Recorded data:
===============

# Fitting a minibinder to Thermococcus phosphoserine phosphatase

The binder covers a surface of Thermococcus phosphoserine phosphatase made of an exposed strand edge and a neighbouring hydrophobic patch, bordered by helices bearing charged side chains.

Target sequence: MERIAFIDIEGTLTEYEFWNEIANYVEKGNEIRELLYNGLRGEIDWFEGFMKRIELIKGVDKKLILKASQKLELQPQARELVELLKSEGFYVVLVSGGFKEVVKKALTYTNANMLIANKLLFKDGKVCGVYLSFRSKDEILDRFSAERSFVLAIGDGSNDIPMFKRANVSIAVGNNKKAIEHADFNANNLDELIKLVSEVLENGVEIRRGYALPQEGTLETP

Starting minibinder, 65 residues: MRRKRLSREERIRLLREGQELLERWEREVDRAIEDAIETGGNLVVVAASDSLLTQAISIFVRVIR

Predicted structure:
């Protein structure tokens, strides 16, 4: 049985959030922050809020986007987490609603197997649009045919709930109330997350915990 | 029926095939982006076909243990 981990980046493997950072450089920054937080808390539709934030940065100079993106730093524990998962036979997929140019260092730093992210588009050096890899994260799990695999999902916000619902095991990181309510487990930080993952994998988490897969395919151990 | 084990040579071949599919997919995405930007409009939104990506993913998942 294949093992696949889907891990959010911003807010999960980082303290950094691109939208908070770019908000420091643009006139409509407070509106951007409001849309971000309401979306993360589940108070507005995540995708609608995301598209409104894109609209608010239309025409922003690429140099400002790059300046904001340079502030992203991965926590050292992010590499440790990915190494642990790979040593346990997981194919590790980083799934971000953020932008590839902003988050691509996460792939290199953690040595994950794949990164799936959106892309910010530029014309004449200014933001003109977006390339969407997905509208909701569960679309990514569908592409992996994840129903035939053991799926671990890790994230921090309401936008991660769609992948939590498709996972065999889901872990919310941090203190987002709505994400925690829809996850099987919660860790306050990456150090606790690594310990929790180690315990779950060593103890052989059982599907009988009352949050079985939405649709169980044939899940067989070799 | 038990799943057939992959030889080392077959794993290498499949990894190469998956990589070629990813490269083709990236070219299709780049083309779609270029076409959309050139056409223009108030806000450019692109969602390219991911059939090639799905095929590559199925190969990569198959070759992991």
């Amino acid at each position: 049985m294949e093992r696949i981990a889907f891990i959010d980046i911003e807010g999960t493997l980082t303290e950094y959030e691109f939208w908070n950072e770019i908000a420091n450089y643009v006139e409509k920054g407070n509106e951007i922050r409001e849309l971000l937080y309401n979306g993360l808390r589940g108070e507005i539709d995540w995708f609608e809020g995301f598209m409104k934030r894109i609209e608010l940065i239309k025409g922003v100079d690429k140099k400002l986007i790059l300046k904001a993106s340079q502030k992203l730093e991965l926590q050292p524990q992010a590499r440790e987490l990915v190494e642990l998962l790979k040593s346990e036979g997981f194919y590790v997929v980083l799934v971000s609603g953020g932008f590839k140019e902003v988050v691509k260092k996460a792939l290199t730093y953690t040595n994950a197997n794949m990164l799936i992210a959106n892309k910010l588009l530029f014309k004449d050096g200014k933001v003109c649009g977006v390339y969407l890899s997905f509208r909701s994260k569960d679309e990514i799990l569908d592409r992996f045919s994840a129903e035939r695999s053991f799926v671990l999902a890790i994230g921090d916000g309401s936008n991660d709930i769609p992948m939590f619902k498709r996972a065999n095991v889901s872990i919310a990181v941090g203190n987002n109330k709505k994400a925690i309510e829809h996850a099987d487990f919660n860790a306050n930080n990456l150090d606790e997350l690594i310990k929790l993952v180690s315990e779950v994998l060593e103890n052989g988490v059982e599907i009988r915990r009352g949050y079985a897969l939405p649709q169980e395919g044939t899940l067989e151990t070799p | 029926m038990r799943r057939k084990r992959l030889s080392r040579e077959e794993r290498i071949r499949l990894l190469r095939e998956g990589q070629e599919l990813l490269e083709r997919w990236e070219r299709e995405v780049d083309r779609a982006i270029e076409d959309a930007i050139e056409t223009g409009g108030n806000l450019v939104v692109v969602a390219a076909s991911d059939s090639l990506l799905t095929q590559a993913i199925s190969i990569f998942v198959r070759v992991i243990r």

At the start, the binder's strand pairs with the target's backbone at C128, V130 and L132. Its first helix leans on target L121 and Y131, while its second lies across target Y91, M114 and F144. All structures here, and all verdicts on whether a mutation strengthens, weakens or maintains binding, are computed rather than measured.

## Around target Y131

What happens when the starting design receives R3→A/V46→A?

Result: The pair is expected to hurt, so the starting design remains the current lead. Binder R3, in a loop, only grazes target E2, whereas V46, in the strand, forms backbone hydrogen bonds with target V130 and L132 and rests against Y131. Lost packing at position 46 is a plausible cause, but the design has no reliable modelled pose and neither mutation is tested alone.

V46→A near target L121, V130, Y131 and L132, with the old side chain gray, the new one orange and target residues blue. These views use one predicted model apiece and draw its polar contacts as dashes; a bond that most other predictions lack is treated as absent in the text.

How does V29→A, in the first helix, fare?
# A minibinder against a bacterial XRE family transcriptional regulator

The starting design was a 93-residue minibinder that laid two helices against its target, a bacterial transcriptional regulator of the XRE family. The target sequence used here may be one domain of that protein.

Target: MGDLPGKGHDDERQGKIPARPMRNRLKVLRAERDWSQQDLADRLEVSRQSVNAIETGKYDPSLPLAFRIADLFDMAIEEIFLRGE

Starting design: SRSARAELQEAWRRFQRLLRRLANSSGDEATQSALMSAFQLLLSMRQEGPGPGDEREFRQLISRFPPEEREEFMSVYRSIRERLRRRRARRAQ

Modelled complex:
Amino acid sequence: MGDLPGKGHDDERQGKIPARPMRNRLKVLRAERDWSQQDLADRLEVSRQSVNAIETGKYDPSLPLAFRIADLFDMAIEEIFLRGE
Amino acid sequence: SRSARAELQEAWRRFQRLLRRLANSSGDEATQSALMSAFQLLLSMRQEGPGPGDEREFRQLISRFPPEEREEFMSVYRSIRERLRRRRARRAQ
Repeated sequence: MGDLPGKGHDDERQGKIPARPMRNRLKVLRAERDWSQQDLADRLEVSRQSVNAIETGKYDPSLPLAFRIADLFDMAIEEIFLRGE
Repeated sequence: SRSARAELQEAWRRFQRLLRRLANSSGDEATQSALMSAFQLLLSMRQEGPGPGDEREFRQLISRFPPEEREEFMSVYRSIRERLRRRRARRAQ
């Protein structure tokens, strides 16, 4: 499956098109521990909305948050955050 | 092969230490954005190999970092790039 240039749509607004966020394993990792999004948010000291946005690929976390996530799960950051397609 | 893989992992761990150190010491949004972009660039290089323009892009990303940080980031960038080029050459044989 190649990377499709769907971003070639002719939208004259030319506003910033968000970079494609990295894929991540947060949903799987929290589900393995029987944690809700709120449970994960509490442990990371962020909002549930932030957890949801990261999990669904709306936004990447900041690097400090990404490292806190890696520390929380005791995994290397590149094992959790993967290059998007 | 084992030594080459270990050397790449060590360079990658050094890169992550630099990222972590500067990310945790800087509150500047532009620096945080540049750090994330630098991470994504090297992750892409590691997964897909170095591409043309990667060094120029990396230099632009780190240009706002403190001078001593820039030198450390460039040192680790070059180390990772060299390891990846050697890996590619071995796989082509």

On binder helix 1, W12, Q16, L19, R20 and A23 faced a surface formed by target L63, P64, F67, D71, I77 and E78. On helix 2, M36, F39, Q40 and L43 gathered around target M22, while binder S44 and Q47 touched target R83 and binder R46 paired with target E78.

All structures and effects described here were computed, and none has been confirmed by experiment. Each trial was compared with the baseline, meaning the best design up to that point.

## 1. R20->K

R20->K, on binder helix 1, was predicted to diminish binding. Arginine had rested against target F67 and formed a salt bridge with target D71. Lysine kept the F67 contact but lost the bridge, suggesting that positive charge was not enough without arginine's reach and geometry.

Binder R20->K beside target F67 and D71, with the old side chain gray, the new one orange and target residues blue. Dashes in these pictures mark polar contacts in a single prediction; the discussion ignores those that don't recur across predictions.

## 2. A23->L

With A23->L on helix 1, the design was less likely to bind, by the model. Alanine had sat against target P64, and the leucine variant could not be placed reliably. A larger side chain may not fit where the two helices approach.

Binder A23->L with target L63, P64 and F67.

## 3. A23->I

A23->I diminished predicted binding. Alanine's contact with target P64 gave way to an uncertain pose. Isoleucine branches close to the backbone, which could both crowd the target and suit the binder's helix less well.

===============

What you need to do: Tally up the lines above in which "predictions" occurs. Give the result as a bare number.

Problem solution: 2